1.We have heard evidence from across the energy and wider industries that access to the Internal Energy Market is important for secure, clean, and affordable UK energy supply, and that it is in the interests of both UK and EU consumers to facilitate the most efficient sharing of energy resources established through the Internal Energy Market. (Paragraph 37)
2.There are some technical differences between the UK and EU energy systems, and therefore there is a potential long term risk of the UK losing influence on the design and detailed rules underpinning the Internal Energy Market in order to access and share energy resources. Some witnesses have also raised concerns that network charges and the UK Carbon Price Floor may be distorting competition in favour of interconnection and continental generation. (Paragraph 38)
3.We believe that membership of the Internal Energy Market has been beneficial to UK and EU consumers and has helped provide flexibility and certainty to the supply of energy. We therefore agree with the Government’s intention to retain as free as possible access to this market and the intention to remain an influential player on energy in the EU. (Paragraph 39)
4.We recommend that the Government seeks continued access to the Internal Energy Market, with no accompanying tariffs or barriers to trade. This should include continued participation in the trading arrangements established by the European Network Codes to ensure the most efficient operation of UK interconnectors. (Paragraph 40)
5.We recommend that the Government should seek continued UK influence over the rules of the Internal Energy Market.

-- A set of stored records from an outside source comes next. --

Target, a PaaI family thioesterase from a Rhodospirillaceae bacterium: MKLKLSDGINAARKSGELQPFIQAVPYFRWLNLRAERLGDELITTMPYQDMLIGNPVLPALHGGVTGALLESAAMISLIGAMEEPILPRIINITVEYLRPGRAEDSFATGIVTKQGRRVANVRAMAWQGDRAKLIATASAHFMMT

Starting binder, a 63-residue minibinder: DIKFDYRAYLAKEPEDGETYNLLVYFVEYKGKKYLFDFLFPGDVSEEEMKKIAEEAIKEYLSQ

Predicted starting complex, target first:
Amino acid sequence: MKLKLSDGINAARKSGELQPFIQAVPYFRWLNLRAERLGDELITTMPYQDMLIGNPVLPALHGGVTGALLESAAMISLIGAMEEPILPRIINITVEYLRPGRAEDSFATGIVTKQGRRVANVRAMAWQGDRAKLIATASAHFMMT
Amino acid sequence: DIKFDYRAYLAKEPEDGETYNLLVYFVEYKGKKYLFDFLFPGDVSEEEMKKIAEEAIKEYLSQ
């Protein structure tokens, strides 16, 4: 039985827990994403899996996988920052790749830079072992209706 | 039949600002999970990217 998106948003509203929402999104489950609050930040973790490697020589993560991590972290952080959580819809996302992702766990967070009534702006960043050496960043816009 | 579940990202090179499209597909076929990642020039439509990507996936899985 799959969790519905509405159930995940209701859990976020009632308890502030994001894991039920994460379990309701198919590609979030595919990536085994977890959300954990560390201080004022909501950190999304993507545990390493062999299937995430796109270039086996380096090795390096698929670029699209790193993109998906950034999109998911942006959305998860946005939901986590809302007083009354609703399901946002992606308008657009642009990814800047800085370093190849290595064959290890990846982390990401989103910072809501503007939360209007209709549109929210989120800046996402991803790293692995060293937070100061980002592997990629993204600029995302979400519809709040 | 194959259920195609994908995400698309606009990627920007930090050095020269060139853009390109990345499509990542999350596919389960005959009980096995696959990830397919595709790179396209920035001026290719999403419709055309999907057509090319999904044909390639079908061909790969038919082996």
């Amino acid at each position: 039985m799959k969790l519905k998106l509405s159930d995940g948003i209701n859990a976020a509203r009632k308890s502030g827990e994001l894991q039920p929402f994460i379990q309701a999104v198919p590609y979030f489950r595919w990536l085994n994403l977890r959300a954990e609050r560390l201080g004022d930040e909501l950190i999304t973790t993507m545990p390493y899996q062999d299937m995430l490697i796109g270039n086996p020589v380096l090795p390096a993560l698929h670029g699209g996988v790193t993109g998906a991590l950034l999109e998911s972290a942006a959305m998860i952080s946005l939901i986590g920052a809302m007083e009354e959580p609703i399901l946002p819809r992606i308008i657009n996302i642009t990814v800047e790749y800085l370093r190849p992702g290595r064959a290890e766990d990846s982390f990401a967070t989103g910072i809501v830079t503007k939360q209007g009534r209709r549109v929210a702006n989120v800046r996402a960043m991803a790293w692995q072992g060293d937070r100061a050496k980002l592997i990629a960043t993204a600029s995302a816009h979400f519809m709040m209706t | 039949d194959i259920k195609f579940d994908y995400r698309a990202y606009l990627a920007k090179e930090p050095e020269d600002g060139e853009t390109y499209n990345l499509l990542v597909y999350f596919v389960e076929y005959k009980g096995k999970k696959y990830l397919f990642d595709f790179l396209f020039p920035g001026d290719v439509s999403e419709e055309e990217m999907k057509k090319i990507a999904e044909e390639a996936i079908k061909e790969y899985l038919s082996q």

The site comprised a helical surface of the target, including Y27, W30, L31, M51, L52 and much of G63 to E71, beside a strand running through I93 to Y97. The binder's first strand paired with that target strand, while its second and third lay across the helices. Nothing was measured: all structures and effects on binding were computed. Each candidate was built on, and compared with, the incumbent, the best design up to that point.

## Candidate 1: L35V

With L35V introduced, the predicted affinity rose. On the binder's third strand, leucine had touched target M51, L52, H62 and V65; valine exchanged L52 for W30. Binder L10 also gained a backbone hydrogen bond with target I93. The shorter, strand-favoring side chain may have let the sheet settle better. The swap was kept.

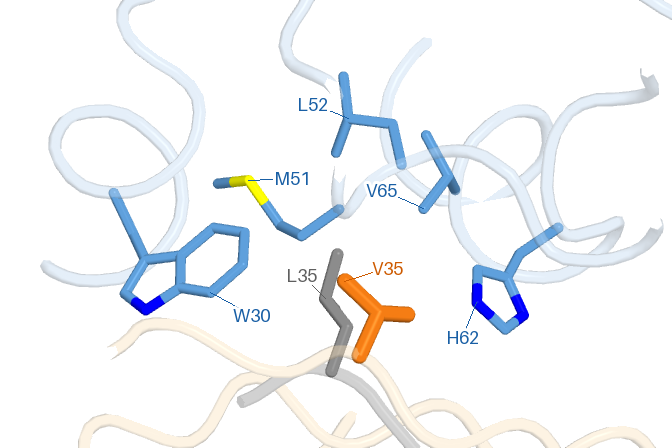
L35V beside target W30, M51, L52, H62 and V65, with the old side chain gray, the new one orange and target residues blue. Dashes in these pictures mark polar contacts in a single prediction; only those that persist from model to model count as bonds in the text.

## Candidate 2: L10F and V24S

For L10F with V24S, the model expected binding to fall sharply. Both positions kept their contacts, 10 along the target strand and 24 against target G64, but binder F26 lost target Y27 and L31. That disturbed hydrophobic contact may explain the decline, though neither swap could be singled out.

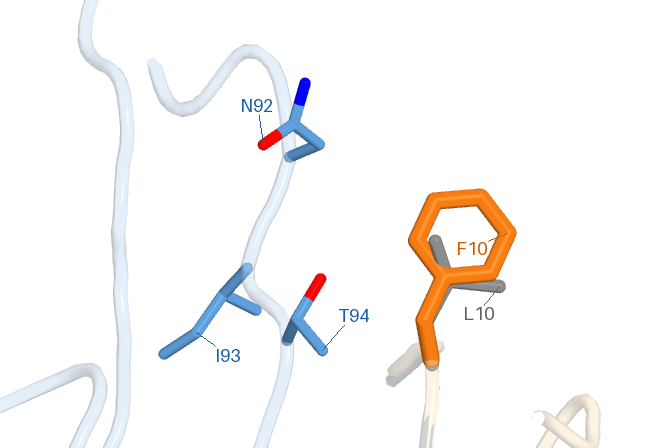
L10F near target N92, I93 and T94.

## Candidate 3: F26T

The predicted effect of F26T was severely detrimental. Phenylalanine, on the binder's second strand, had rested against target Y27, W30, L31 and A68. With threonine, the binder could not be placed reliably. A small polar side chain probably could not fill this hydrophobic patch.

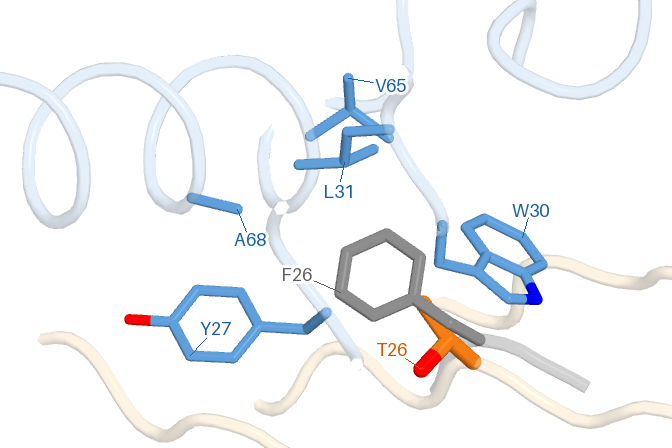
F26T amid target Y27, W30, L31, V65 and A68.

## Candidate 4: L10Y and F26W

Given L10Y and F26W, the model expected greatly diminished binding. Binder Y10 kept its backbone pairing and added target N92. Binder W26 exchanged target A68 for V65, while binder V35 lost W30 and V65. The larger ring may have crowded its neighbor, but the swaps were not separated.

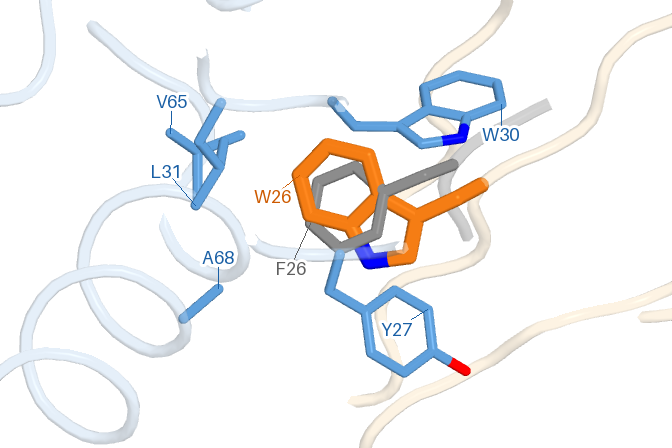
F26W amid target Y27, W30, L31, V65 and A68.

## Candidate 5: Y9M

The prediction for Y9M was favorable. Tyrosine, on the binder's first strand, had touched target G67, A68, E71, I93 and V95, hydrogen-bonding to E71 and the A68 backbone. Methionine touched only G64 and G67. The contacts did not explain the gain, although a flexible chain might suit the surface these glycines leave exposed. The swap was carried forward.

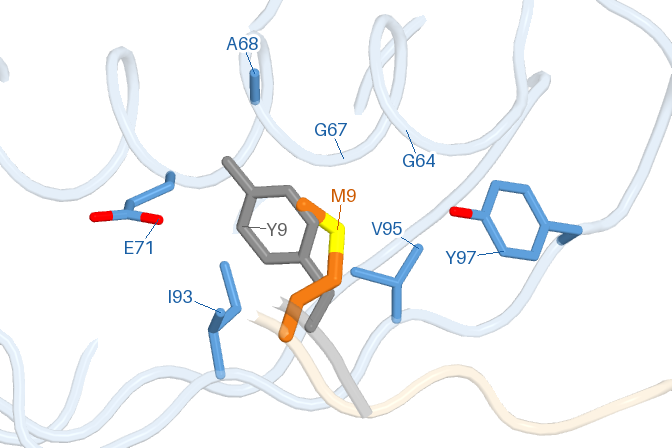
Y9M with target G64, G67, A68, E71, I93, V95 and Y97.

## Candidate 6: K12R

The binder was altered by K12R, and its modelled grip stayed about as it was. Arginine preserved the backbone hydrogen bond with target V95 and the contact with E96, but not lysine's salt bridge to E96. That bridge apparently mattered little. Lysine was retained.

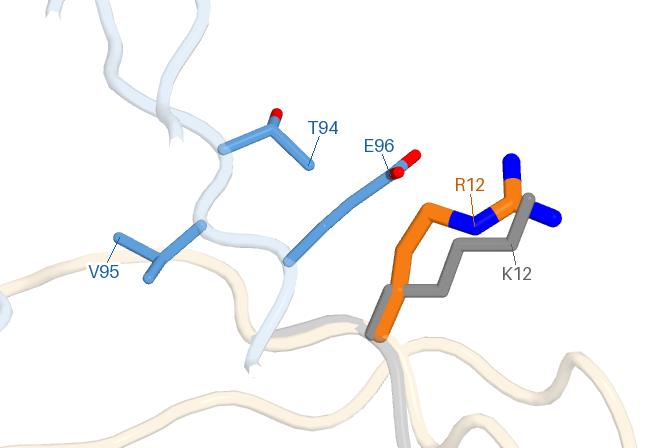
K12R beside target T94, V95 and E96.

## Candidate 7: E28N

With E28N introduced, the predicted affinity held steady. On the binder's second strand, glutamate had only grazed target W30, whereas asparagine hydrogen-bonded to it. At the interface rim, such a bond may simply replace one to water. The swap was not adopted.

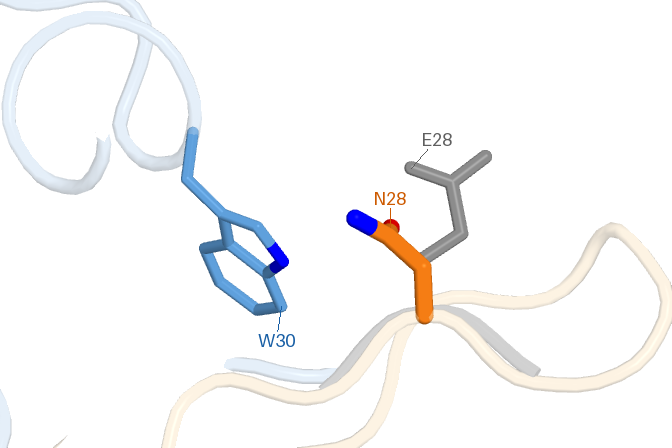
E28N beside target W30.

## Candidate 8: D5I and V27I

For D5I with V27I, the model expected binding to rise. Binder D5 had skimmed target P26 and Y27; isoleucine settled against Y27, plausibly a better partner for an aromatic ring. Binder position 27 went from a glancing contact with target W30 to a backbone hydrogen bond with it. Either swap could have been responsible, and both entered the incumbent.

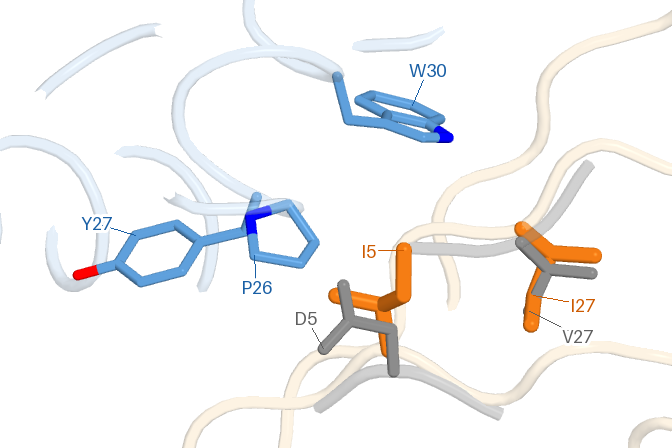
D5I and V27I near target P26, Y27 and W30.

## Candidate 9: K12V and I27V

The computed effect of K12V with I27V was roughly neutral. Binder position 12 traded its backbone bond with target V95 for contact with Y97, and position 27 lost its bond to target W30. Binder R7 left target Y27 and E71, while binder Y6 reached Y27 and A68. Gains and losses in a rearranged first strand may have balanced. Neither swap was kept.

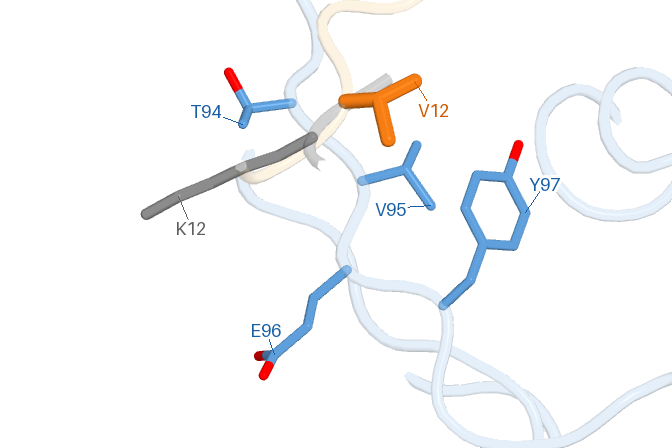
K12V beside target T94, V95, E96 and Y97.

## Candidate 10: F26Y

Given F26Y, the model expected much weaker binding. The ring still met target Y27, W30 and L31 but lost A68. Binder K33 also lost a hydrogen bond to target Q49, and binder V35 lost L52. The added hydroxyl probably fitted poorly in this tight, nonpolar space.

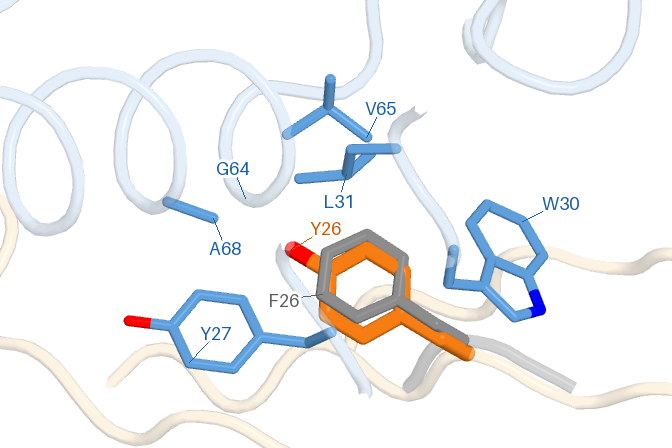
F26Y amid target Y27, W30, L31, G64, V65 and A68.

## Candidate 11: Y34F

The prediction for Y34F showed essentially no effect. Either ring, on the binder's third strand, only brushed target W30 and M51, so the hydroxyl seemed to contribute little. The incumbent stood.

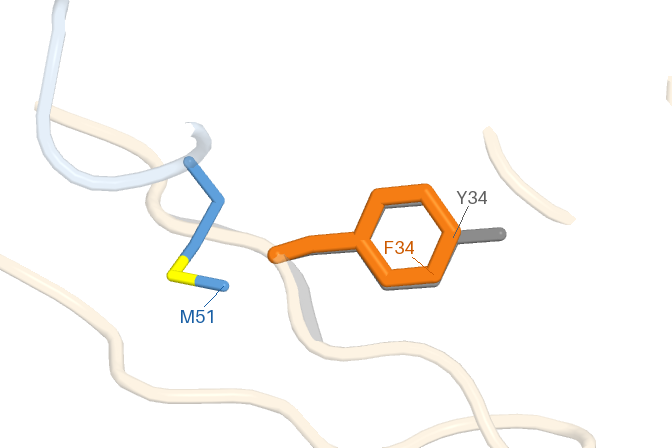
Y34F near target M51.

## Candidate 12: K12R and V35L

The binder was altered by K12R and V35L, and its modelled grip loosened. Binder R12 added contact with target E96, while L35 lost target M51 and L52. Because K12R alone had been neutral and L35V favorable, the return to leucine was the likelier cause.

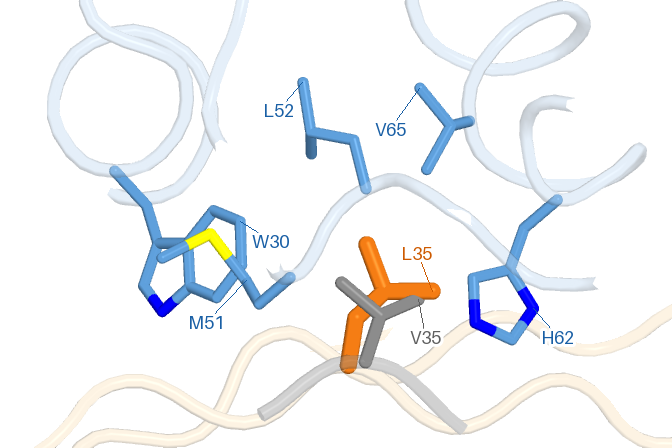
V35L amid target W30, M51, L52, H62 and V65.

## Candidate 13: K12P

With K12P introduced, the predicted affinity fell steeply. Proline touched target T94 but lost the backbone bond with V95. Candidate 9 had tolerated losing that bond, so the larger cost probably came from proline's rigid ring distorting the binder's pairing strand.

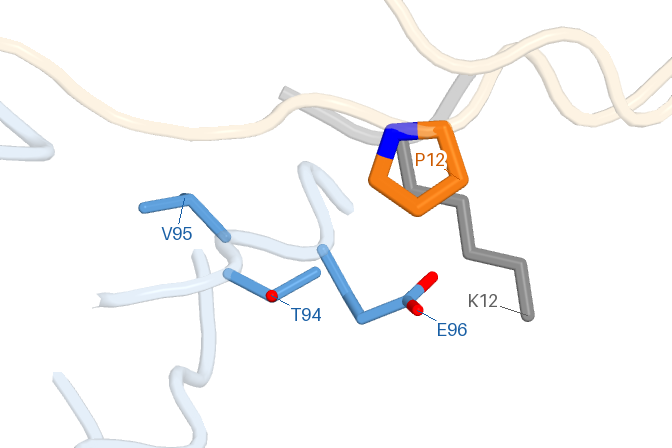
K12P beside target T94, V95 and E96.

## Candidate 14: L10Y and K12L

In particular it should explore continued full membership of the technical institutions for developing the detailed rules of the Internal Energy Market. (Paragraph 41)
6.The free trade of energy across the island of Ireland and efficient use of interconnection with Great Britain are of critical importance to Northern Ireland, which is reliant on imports from the Republic of Ireland and Great Britain for gas and power supply. Any disruption to the development of and trading within the Single Energy Market of the island of Ireland (SEM), and the ongoing implementation of the Integrated Single Energy Market (I-SEM) project, may have serious implications for consumers across the island of Ireland. (Paragraph 51)
7.We recommend that the Government protect the continued operation of SEM and implementation of the I-SEM project, through the UK’s wider access to the Internal Energy Market or alternatively through special arrangements for the island of Ireland. (Paragraph 52)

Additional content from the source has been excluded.